Problem to work on.
Would you please copy each line of the listing that mentions "nanobody"?

Records for the task.
== Segment start ==

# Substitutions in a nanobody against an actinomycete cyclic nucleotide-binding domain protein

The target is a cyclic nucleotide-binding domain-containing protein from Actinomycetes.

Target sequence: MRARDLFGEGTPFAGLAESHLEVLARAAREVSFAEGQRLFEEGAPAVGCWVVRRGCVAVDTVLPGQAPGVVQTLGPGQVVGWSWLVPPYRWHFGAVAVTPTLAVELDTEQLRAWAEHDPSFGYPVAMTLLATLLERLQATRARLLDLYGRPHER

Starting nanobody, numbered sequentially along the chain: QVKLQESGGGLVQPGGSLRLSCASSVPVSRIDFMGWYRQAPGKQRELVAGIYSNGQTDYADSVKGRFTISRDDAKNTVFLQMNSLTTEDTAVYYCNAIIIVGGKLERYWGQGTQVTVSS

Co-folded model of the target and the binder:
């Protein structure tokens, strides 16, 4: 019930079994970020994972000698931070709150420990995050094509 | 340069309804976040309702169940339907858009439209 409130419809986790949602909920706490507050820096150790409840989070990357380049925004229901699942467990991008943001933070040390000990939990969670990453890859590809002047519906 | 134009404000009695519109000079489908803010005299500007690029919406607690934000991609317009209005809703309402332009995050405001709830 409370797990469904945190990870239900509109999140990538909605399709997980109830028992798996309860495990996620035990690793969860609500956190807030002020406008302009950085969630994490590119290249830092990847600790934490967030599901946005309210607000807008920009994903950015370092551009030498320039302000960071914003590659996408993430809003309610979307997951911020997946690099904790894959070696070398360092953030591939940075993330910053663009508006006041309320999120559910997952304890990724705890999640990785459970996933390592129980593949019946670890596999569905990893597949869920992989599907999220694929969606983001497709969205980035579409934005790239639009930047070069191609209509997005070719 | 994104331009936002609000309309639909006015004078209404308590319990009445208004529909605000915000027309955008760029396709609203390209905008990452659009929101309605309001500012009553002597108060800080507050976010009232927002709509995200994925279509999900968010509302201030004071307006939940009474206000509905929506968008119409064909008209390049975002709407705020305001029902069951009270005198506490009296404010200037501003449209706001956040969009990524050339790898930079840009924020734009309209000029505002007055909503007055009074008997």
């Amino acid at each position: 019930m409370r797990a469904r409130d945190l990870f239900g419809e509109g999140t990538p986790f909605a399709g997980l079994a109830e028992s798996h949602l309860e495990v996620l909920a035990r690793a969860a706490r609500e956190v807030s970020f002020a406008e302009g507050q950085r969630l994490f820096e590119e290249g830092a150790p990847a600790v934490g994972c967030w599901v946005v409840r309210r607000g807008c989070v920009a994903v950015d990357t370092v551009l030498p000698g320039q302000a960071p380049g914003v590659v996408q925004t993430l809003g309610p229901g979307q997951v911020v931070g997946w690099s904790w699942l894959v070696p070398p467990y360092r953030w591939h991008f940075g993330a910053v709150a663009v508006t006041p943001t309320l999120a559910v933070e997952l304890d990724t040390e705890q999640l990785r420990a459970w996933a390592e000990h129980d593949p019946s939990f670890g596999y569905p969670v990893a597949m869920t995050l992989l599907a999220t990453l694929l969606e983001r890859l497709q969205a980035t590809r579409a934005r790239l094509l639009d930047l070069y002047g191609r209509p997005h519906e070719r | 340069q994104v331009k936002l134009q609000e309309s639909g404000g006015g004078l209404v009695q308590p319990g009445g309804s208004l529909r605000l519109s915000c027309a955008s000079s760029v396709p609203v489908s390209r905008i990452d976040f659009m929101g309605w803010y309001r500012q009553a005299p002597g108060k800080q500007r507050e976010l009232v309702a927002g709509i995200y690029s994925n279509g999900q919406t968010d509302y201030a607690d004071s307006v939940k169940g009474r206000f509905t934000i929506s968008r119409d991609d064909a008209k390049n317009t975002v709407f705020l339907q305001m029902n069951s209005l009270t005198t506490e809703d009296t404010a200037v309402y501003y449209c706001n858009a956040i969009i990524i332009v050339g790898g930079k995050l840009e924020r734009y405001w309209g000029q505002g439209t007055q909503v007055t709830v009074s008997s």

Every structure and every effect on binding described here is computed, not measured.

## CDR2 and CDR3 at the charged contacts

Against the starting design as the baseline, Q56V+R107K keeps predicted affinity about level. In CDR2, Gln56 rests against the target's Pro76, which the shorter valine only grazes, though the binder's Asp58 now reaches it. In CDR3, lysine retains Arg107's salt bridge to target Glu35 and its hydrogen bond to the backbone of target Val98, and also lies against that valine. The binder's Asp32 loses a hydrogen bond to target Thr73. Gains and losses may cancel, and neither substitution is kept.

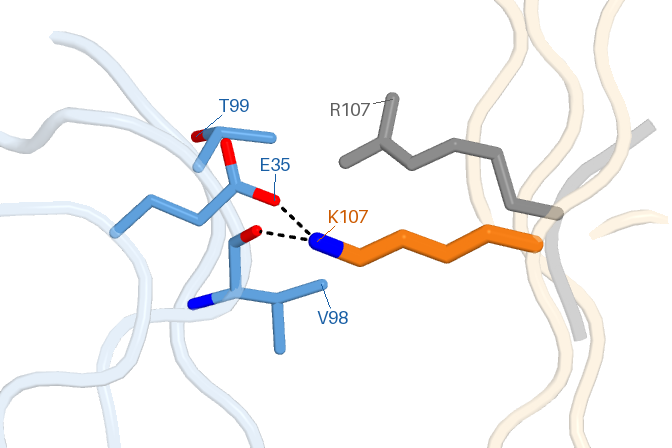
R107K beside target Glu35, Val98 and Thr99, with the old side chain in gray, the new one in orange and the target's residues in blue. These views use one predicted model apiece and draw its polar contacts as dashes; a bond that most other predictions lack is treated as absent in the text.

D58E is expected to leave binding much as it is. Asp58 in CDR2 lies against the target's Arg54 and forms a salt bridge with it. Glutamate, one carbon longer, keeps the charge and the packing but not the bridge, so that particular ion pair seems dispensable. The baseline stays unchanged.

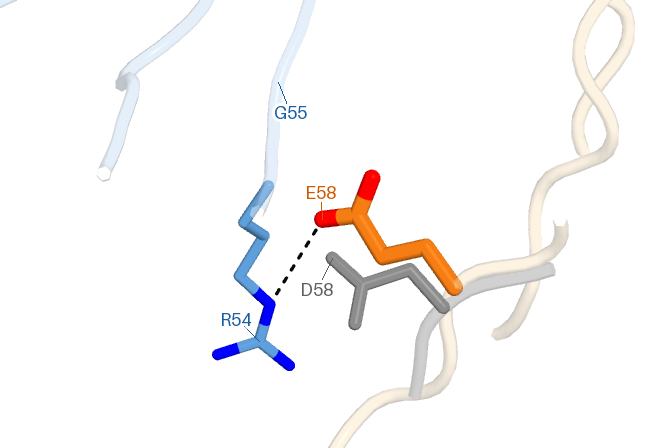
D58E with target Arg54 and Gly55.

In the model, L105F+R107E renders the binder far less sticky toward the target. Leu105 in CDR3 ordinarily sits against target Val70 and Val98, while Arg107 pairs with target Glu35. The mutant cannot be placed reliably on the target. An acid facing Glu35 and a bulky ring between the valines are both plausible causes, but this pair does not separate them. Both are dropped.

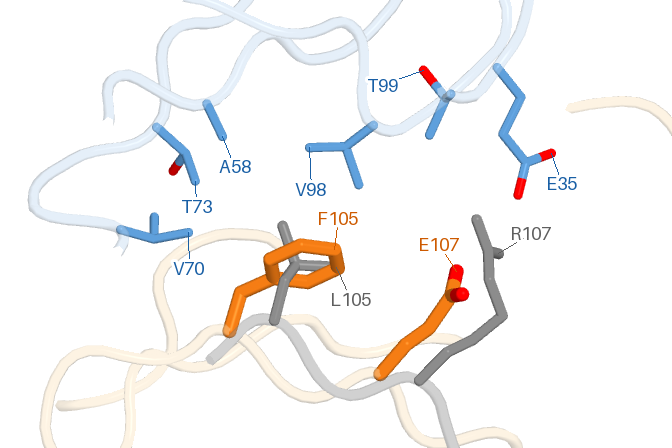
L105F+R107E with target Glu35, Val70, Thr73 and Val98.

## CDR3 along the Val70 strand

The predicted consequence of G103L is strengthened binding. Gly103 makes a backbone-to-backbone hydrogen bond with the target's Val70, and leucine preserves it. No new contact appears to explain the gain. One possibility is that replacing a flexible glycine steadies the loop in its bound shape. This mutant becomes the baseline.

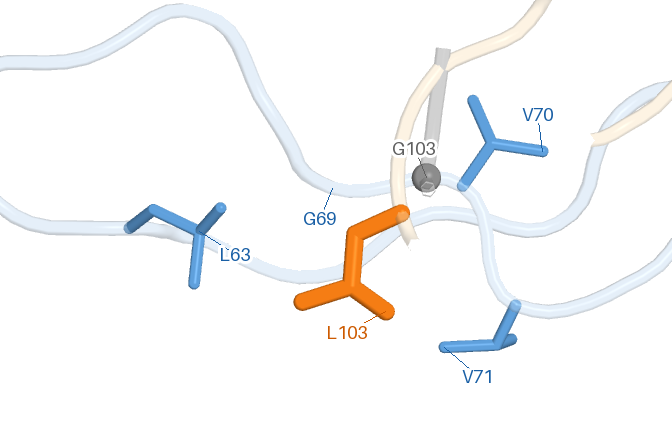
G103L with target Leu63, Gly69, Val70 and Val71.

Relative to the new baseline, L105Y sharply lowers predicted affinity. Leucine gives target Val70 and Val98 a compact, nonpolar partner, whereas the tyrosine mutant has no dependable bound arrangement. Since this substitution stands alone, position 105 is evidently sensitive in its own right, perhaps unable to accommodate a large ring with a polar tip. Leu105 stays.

== Segment end ==

Output below.
# Substitutions in a nanobody against an actinomycete cyclic nucleotide-binding domain protein
Starting nanobody, numbered sequentially along the chain: QVKLQESGGGLVQPGGSLRLSCASSVPVSRIDFMGWYRQAPGKQRELVAGIYSNGQTDYADSVKGRFTISRDDAKNTVFLQMNSLTTEDTAVYYCNAIIIVGGKLERYWGQGTQVTVSS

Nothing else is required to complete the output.